Records contained in a dataset:
* * * * *
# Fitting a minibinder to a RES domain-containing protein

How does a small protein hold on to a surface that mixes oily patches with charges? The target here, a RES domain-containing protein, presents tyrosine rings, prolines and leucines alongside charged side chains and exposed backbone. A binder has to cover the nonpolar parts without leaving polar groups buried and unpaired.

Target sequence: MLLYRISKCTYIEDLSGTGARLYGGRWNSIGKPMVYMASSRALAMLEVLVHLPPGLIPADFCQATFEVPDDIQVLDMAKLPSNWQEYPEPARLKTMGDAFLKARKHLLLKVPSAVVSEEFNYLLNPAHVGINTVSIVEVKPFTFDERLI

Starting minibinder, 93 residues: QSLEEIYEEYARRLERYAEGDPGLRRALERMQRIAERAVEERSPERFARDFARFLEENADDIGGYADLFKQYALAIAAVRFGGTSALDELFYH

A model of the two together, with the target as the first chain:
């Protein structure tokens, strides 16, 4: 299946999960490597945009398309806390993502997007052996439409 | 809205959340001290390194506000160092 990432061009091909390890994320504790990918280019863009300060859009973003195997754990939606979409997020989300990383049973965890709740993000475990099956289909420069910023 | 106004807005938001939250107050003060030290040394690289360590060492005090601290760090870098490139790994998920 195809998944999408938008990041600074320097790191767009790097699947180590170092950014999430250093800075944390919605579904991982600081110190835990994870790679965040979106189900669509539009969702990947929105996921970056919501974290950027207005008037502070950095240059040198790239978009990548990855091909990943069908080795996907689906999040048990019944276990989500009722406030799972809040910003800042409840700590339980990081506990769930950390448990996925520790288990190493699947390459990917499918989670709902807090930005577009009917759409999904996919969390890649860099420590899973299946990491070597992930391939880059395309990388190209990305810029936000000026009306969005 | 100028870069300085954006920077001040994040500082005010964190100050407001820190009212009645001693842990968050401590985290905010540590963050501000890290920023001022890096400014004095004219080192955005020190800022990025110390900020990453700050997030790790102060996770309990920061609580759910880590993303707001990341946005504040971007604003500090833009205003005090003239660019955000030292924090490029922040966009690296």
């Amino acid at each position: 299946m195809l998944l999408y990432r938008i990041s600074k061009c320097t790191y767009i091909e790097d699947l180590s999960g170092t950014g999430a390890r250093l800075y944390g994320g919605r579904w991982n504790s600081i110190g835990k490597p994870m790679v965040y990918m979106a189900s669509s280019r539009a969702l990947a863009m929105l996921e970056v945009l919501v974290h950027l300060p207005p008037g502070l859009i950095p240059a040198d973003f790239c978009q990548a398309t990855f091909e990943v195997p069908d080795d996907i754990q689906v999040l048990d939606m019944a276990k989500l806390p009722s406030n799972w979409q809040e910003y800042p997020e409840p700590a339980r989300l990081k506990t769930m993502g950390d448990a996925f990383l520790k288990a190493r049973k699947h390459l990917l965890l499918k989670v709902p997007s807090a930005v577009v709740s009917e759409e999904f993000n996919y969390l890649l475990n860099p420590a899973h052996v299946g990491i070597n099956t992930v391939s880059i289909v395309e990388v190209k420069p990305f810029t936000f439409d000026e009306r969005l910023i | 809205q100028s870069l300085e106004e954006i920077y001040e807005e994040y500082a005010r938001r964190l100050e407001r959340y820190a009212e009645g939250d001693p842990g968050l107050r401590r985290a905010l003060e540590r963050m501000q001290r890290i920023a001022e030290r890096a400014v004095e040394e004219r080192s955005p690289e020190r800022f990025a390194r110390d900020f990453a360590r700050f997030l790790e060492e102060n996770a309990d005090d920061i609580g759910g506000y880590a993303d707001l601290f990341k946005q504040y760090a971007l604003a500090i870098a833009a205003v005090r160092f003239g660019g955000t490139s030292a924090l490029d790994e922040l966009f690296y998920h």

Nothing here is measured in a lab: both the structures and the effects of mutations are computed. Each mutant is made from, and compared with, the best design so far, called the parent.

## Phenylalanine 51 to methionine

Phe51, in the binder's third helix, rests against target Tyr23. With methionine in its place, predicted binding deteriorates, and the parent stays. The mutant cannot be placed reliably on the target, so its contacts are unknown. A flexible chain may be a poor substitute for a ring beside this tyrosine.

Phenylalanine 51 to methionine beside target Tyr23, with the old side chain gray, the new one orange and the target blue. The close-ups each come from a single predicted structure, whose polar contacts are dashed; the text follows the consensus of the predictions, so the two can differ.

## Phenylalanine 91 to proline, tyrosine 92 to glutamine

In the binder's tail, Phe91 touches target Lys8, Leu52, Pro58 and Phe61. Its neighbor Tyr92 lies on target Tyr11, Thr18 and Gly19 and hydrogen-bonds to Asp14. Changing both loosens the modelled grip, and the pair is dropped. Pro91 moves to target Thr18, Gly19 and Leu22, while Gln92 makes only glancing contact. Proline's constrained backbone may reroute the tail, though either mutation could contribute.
* * * * *
State how many lines of the data include the word "contacts", with nothing else.

Solution to the problem :: 2